§ Exercise description
Reproduce the data that follows character for character, but omit its pictures.

§ Data records
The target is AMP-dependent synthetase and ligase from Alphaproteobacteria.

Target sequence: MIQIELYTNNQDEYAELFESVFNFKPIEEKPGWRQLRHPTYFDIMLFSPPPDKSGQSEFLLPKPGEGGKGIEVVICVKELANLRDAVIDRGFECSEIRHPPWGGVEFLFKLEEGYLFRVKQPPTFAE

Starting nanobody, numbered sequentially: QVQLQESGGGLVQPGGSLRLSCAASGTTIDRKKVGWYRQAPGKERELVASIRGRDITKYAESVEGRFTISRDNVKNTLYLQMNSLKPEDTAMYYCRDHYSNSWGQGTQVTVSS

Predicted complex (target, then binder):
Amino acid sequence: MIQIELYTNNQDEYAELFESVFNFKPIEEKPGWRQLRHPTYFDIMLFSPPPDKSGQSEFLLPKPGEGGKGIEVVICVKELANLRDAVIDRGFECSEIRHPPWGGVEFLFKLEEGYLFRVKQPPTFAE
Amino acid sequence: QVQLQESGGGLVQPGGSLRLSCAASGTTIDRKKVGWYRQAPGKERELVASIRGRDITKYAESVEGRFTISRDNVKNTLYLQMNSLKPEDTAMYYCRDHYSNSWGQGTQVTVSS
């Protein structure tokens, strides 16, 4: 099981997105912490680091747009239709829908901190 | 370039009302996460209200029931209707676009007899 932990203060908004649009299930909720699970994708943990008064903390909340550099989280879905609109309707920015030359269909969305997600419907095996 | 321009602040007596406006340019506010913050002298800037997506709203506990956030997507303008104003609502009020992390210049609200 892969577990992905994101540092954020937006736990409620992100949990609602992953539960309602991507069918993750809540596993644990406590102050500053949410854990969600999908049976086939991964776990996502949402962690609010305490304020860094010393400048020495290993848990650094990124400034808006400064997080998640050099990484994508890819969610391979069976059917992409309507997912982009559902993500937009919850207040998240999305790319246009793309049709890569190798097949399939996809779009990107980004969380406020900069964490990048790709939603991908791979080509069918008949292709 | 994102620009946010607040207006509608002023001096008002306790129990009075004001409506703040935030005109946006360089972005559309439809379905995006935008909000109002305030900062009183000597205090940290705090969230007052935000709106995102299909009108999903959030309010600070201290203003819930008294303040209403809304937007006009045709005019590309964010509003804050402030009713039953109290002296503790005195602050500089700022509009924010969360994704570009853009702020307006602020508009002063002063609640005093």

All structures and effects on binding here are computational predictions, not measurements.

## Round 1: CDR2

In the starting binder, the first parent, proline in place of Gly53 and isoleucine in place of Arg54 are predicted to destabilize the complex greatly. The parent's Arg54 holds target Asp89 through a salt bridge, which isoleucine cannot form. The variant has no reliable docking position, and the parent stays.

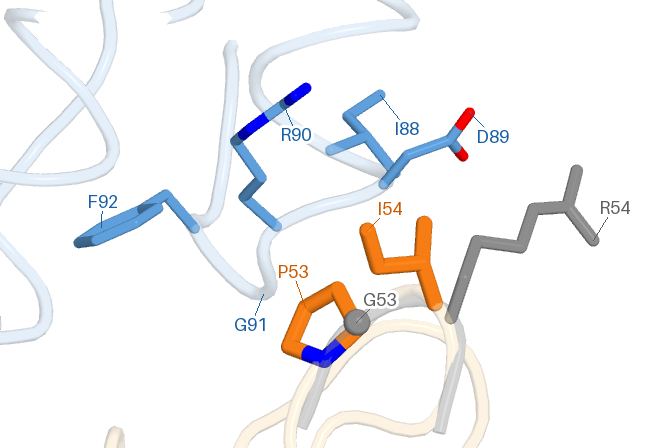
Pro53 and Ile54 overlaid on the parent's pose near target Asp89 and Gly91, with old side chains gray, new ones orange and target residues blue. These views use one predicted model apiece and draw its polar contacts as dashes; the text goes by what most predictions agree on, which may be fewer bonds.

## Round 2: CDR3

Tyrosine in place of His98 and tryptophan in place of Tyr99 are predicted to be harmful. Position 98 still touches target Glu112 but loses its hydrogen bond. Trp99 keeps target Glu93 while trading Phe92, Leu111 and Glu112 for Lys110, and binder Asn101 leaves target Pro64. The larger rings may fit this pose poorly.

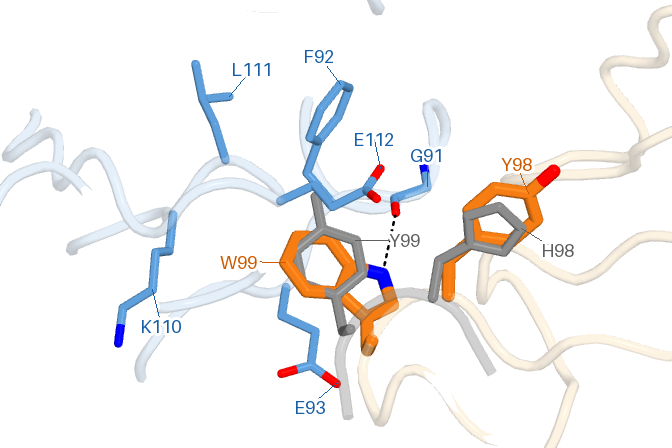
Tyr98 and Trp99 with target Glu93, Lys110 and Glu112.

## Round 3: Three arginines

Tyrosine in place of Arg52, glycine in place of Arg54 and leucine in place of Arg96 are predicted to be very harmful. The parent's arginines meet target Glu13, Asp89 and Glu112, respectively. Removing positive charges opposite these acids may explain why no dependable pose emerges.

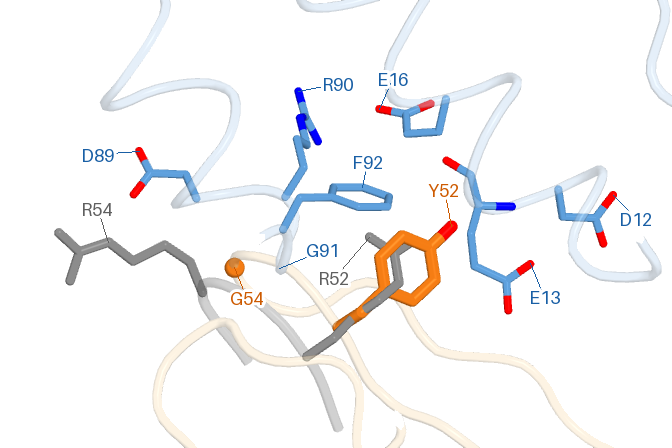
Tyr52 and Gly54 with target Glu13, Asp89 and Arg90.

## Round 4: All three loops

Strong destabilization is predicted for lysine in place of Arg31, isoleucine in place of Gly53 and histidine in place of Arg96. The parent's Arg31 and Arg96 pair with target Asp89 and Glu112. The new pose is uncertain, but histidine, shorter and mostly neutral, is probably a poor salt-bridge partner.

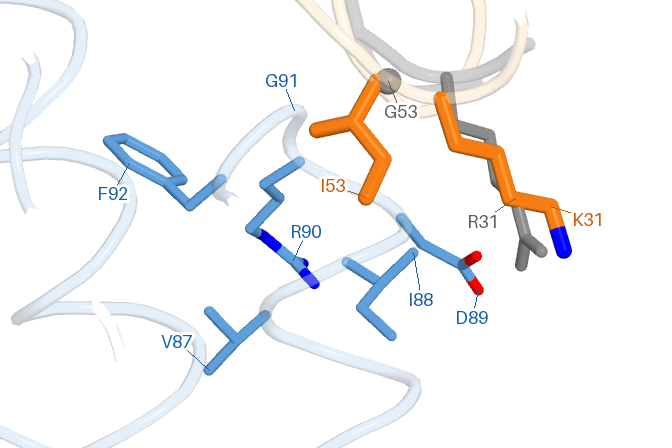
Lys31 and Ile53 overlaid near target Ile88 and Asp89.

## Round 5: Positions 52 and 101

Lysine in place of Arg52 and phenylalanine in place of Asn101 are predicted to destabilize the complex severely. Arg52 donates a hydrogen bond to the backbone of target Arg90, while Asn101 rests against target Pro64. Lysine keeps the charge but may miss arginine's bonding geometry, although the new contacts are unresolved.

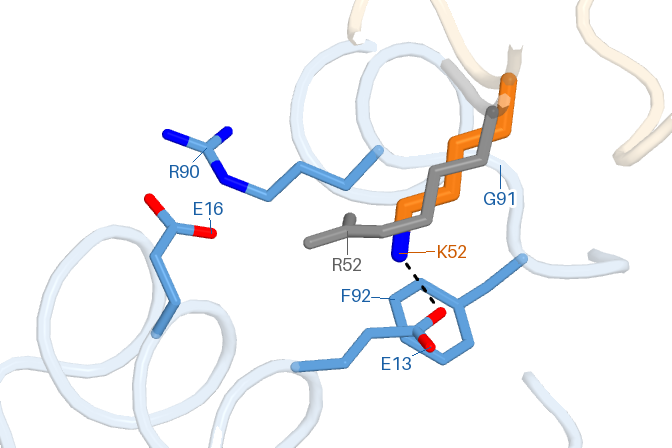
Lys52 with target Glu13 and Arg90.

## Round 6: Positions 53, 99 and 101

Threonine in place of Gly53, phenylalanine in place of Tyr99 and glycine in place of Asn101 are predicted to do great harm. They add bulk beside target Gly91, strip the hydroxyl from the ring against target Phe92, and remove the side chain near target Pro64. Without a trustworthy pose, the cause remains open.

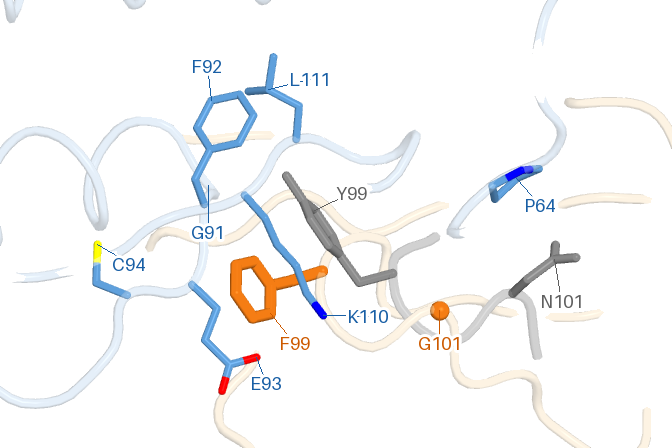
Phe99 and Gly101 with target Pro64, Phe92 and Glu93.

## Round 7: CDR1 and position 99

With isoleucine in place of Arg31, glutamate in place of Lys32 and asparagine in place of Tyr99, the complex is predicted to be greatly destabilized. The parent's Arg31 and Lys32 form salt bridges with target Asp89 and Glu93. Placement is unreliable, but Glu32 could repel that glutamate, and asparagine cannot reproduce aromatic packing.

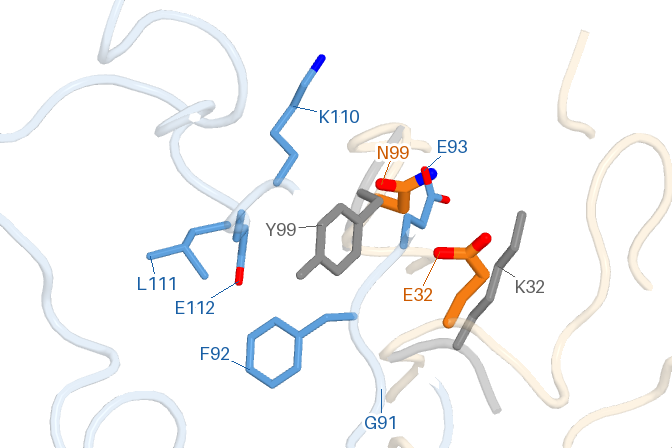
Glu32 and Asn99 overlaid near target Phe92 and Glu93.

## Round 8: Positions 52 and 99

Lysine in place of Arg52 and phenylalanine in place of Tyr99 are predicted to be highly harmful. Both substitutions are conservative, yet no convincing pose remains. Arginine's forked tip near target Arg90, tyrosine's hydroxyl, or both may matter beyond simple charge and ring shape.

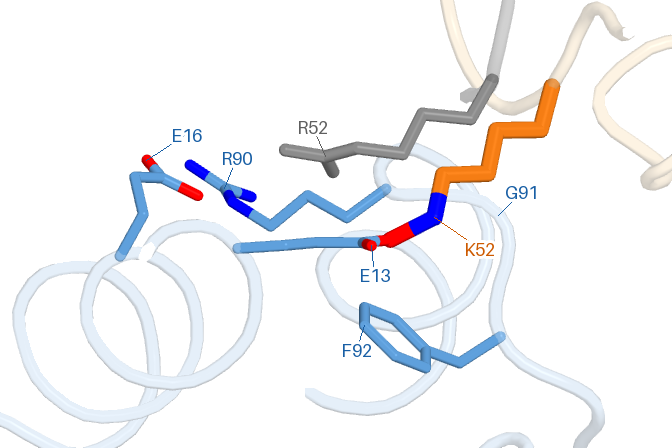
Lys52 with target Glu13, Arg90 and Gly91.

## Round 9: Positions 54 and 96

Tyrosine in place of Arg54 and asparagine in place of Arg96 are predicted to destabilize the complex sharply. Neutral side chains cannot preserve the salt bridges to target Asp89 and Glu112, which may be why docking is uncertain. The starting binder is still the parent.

§ Your response
The target is AMP-dependent synthetase and ligase from Alphaproteobacteria.

Target sequence: MIQIELYTNNQDEYAELFESVFNFKPIEEKPGWRQLRHPTYFDIMLFSPPPDKSGQSEFLLPKPGEGGKGIEVVICVKELANLRDAVIDRGFECSEIRHPPWGGVEFLFKLEEGYLFRVKQPPTFAE

Starting nanobody, numbered sequentially: QVQLQESGGGLVQPGGSLRLSCAASGTTIDRKKVGWYRQAPGKERELVASIRGRDITKYAESVEGRFTISRDNVKNTLYLQMNSLKPEDTAMYYCRDHYSNSWGQGTQVTVSS

Predicted complex (target, then binder):
Amino acid sequence: MIQIELYTNNQDEYAELFESVFNFKPIEEKPGWRQLRHPTYFDIMLFSPPPDKSGQSEFLLPKPGEGGKGIEVVICVKELANLRDAVIDRGFECSEIRHPPWGGVEFLFKLEEGYLFRVKQPPTFAE
Amino acid sequence: QVQLQESGGGLVQPGGSLRLSCAASGTTIDRKKVGWYRQAPGKERELVASIRGRDITKYAESVEGRFTISRDNVKNTLYLQMNSLKPEDTAMYYCRDHYSNSWGQGTQVTVSS
């Protein structure tokens, strides 16, 4: 099981997105912490680091747009239709829908901190 | 370039009302996460209200029931209707676009007899 932990203060908004649009299930909720699970994708943990008064903390909340550099989280879905609109309707920015030359269909969305997600419907095996 | 321009602040007596406006340019506010913050002298800037997506709203506990956030997507303008104003609502009020992390210049609200 892969577990992905994101540092954020937006736990409620992100949990609602992953539960309602991507069918993750809540596993644990406590102050500053949410854990969600999908049976086939991964776990996502949402962690609010305490304020860094010393400048020495290993848990650094990124400034808006400064997080998640050099990484994508890819969610391979069976059917992409309507997912982009559902993500937009919850207040998240999305790319246009793309049709890569190798097949399939996809779009990107980004969380406020900069964490990048790709939603991908791979080509069918008949292709 | 994102620009946010607040207006509608002023001096008002306790129990009075004001409506703040935030005109946006360089972005559309439809379905995006935008909000109002305030900062009183000597205090940290705090969230007052935000709106995102299909009108999903959030309010600070201290203003819930008294303040209403809304937007006009045709005019590309964010509003804050402030009713039953109290002296503790005195602050500089700022509009924010969360994704570009853009702020307006602020508009002063002063609640005093």

All structures and effects on binding here are computational predictions, not measurements.

## Round 1: CDR2

In the starting binder, the first parent, proline in place of Gly53 and isoleucine in place of Arg54 are predicted to destabilize the complex greatly. The parent's Arg54 holds target Asp89 through a salt bridge, which isoleucine cannot form. The variant has no reliable docking position, and the parent stays.

Pro53 and Ile54 overlaid on the parent's pose near target Asp89 and Gly91, with old side chains gray, new ones orange and target residues blue. These views use one predicted model apiece and draw its polar contacts as dashes; the text goes by what most predictions agree on, which may be fewer bonds.

## Round 2: CDR3

Tyrosine in place of His98 and tryptophan in place of Tyr99 are predicted to be harmful. Position 98 still touches target Glu112 but loses its hydrogen bond. Trp99 keeps target Glu93 while trading Phe92, Leu111 and Glu112 for Lys110, and binder Asn101 leaves target Pro64. The larger rings may fit this pose poorly.

Tyr98 and Trp99 with target Glu93, Lys110 and Glu112.

## Round 3: Three arginines

Tyrosine in place of Arg52, glycine in place of Arg54 and leucine in place of Arg96 are predicted to be very harmful. The parent's arginines meet target Glu13, Asp89 and Glu112, respectively. Removing positive charges opposite these acids may explain why no dependable pose emerges.

Tyr52 and Gly54 with target Glu13, Asp89 and Arg90.

## Round 4: All three loops

Strong destabilization is predicted for lysine in place of Arg31, isoleucine in place of Gly53 and histidine in place of Arg96. The parent's Arg31 and Arg96 pair with target Asp89 and Glu112. The new pose is uncertain, but histidine, shorter and mostly neutral, is probably a poor salt-bridge partner.

Lys31 and Ile53 overlaid near target Ile88 and Asp89.

## Round 5: Positions 52 and 101

Lysine in place of Arg52 and phenylalanine in place of Asn101 are predicted to destabilize the complex severely. Arg52 donates a hydrogen bond to the backbone of target Arg90, while Asn101 rests against target Pro64. Lysine keeps the charge but may miss arginine's bonding geometry, although the new contacts are unresolved.

Lys52 with target Glu13 and Arg90.

## Round 6: Positions 53, 99 and 101

Threonine in place of Gly53, phenylalanine in place of Tyr99 and glycine in place of Asn101 are predicted to do great harm. They add bulk beside target Gly91, strip the hydroxyl from the ring against target Phe92, and remove the side chain near target Pro64. Without a trustworthy pose, the cause remains open.

Phe99 and Gly101 with target Pro64, Phe92 and Glu93.

## Round 7: CDR1 and position 99

With isoleucine in place of Arg31, glutamate in place of Lys32 and asparagine in place of Tyr99, the complex is predicted to be greatly destabilized. The parent's Arg31 and Lys32 form salt bridges with target Asp89 and Glu93. Placement is unreliable, but Glu32 could repel that glutamate, and asparagine cannot reproduce aromatic packing.

Glu32 and Asn99 overlaid near target Phe92 and Glu93.

## Round 8: Positions 52 and 99

Lysine in place of Arg52 and phenylalanine in place of Tyr99 are predicted to be highly harmful. Both substitutions are conservative, yet no convincing pose remains. Arginine's forked tip near target Arg90, tyrosine's hydroxyl, or both may matter beyond simple charge and ring shape.

Lys52 with target Glu13, Arg90 and Gly91.

## Round 9: Positions 54 and 96

Tyrosine in place of Arg54 and asparagine in place of Arg96 are predicted to destabilize the complex sharply. Neutral side chains cannot preserve the salt bridges to target Asp89 and Glu112, which may be why docking is uncertain. The starting binder is still the parent.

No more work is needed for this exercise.